**Data for this task:**
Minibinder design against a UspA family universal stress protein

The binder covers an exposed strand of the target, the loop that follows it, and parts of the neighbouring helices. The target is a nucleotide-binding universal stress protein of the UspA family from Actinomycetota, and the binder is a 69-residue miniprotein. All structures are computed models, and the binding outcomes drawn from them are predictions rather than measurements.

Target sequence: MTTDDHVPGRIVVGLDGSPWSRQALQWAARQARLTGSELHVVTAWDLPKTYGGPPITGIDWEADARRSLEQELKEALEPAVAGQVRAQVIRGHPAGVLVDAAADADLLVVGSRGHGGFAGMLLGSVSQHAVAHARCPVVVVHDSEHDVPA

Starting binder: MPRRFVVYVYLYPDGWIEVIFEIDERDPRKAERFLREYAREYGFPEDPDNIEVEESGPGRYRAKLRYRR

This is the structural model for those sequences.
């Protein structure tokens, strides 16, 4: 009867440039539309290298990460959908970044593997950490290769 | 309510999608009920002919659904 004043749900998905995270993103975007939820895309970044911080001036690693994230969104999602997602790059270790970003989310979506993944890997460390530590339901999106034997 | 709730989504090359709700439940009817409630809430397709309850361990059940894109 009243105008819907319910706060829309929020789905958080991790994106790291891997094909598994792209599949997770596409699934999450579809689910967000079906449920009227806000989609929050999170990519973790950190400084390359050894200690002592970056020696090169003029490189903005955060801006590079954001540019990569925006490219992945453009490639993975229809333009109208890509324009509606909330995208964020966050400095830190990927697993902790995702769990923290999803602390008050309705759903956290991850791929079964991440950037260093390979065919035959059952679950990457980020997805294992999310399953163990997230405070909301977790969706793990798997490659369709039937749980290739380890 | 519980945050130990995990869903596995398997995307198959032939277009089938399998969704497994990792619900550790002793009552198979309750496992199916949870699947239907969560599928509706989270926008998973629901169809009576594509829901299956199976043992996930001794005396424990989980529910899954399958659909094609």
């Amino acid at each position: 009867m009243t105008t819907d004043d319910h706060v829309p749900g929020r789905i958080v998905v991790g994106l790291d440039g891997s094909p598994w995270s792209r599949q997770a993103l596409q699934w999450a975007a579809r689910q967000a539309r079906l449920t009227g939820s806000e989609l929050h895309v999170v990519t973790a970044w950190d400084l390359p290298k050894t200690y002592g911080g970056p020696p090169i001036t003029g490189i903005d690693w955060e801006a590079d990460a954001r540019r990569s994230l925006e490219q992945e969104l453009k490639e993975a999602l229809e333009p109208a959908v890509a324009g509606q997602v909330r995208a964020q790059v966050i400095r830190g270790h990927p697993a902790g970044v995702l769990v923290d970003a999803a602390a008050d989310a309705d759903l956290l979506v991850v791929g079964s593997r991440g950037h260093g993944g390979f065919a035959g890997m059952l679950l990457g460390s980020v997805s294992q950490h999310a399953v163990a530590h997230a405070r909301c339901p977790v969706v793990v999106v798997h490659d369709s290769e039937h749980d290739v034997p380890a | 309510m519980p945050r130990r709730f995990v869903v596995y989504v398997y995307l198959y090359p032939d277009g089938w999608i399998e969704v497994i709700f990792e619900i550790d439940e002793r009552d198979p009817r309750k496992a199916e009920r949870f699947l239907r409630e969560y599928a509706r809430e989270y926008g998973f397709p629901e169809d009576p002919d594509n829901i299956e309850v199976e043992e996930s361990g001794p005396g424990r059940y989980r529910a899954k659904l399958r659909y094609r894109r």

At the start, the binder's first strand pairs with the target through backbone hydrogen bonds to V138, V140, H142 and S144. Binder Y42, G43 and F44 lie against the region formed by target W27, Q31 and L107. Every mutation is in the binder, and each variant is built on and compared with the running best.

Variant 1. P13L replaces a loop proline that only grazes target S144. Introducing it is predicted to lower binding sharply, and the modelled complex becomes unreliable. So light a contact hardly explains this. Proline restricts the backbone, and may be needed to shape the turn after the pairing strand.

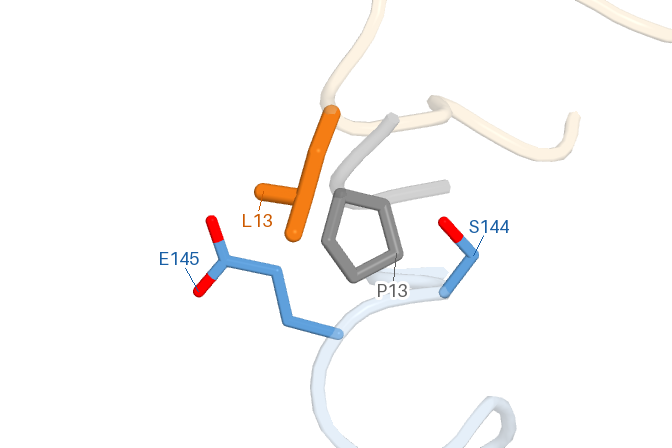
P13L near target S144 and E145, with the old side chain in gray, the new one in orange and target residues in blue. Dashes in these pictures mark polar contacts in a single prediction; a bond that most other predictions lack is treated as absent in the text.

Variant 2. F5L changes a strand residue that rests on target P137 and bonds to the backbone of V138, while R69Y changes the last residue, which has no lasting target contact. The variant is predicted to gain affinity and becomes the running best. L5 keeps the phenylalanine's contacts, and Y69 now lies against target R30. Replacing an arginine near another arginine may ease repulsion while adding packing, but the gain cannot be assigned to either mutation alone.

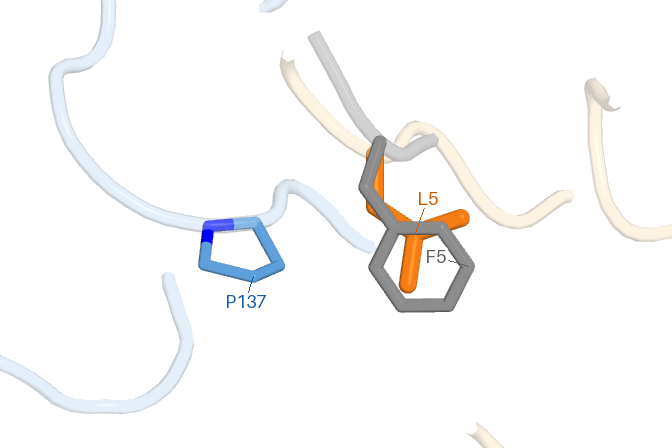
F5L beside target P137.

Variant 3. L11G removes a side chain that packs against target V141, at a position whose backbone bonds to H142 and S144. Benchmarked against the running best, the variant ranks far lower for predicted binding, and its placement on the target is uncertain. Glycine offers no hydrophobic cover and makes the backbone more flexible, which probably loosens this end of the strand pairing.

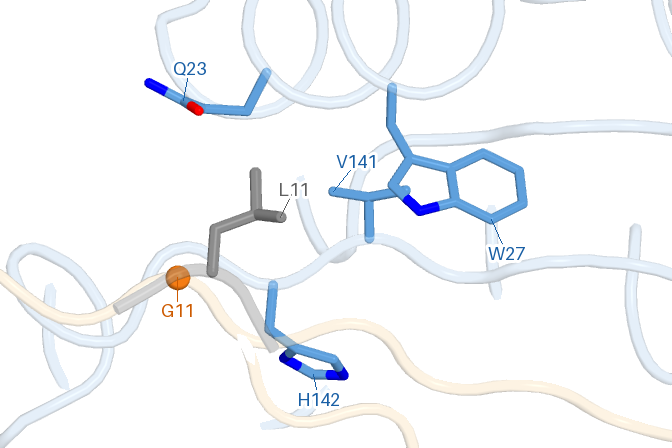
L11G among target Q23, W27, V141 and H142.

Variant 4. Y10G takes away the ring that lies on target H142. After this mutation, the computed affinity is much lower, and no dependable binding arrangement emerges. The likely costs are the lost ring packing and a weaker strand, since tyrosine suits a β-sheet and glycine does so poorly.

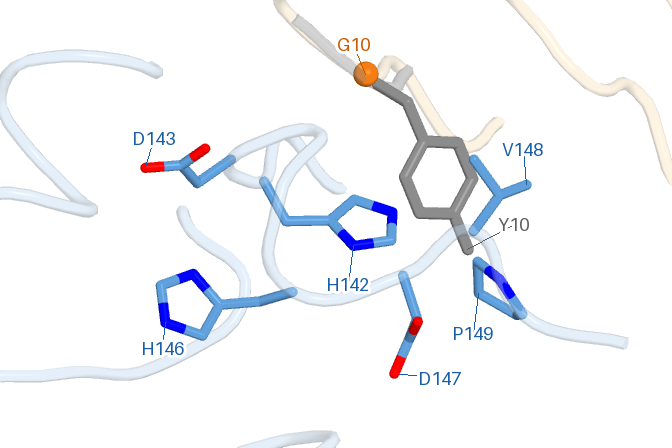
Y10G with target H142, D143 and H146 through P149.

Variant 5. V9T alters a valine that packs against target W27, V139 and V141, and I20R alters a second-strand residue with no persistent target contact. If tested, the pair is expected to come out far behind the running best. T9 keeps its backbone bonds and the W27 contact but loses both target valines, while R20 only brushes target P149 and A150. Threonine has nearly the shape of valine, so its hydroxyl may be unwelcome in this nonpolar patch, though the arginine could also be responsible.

--

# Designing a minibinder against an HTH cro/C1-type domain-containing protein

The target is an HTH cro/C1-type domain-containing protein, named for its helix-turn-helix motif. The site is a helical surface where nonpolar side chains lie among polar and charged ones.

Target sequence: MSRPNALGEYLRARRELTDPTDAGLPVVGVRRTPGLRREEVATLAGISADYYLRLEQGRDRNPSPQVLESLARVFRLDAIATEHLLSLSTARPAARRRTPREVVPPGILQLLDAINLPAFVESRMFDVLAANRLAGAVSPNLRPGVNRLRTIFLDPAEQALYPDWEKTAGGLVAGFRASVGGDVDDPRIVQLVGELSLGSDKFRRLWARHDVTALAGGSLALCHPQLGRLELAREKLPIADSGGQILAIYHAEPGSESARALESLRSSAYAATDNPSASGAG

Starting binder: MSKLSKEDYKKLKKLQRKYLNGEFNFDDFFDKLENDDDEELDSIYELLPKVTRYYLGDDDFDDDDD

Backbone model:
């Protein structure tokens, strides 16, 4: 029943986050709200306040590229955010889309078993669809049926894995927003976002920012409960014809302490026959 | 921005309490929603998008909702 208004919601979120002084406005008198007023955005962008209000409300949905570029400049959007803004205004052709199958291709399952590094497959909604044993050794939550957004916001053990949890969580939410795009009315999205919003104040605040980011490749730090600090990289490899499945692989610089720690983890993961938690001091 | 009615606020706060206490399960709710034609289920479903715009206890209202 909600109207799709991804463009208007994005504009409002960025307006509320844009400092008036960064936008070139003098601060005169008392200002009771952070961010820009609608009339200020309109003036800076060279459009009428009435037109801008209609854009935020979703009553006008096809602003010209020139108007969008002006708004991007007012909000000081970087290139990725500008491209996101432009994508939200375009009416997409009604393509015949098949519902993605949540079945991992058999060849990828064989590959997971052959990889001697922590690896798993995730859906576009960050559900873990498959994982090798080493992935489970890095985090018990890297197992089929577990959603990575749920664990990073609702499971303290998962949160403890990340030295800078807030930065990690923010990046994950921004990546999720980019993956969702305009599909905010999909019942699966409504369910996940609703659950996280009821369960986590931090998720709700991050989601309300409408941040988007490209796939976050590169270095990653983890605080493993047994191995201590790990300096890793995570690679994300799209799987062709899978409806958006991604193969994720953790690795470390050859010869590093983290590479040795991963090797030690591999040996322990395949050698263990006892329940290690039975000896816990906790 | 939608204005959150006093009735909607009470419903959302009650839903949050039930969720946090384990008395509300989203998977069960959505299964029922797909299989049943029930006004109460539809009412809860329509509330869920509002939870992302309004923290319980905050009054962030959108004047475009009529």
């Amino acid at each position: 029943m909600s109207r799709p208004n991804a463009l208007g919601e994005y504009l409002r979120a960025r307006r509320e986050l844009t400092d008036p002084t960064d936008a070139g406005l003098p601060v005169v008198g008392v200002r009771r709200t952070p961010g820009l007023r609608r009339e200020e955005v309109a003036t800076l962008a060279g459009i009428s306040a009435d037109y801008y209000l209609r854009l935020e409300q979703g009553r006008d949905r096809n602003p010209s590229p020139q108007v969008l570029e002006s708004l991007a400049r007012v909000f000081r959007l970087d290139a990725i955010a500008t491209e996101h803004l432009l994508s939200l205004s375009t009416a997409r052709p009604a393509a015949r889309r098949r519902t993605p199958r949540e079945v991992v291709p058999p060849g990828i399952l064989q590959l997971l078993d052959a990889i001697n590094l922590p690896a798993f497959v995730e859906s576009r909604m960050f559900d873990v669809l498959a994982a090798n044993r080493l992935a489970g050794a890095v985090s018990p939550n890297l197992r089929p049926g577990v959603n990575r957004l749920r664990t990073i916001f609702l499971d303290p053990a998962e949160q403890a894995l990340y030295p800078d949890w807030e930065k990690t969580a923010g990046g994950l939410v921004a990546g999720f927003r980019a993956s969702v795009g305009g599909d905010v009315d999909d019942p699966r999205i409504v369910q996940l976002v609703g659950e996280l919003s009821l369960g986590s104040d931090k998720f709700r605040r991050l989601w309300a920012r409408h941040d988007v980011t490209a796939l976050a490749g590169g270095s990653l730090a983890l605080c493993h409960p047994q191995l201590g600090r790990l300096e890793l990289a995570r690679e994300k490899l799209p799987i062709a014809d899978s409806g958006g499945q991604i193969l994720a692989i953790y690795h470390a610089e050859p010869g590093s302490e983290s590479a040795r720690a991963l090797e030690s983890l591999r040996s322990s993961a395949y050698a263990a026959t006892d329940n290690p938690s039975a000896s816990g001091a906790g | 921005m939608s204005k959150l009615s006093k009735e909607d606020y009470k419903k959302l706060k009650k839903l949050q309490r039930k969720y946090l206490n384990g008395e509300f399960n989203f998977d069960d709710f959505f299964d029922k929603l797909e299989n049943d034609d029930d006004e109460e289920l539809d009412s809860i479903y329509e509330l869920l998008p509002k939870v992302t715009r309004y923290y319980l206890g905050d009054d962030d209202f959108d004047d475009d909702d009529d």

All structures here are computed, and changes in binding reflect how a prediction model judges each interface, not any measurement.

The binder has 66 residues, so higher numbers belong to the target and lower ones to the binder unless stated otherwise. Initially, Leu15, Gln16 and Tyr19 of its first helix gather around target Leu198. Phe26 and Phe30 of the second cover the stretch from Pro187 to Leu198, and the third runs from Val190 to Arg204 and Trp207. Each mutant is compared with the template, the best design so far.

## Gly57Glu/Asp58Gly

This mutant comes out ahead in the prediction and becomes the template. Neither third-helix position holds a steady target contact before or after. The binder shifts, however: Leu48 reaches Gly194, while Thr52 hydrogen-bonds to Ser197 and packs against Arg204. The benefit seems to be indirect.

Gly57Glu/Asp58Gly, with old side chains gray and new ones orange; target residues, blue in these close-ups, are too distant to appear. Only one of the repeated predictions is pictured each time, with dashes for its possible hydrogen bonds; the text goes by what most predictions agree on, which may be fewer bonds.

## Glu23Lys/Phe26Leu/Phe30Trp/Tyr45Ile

**Exercise instructions:** Copy the entries above exactly, but only from the line holding "Minibinder design against" through the line holding "This is the", both included.

**Answer for this exercise:**
Minibinder design against a UspA family universal stress protein

The binder covers an exposed strand of the target, the loop that follows it, and parts of the neighbouring helices. The target is a nucleotide-binding universal stress protein of the UspA family from Actinomycetota, and the binder is a 69-residue miniprotein. All structures are computed models, and the binding outcomes drawn from them are predictions rather than measurements.

Target sequence: MTTDDHVPGRIVVGLDGSPWSRQALQWAARQARLTGSELHVVTAWDLPKTYGGPPITGIDWEADARRSLEQELKEALEPAVAGQVRAQVIRGHPAGVLVDAAADADLLVVGSRGHGGFAGMLLGSVSQHAVAHARCPVVVVHDSEHDVPA

Starting binder: MPRRFVVYVYLYPDGWIEVIFEIDERDPRKAERFLREYAREYGFPEDPDNIEVEESGPGRYRAKLRYRR

This is the structural model for those sequences.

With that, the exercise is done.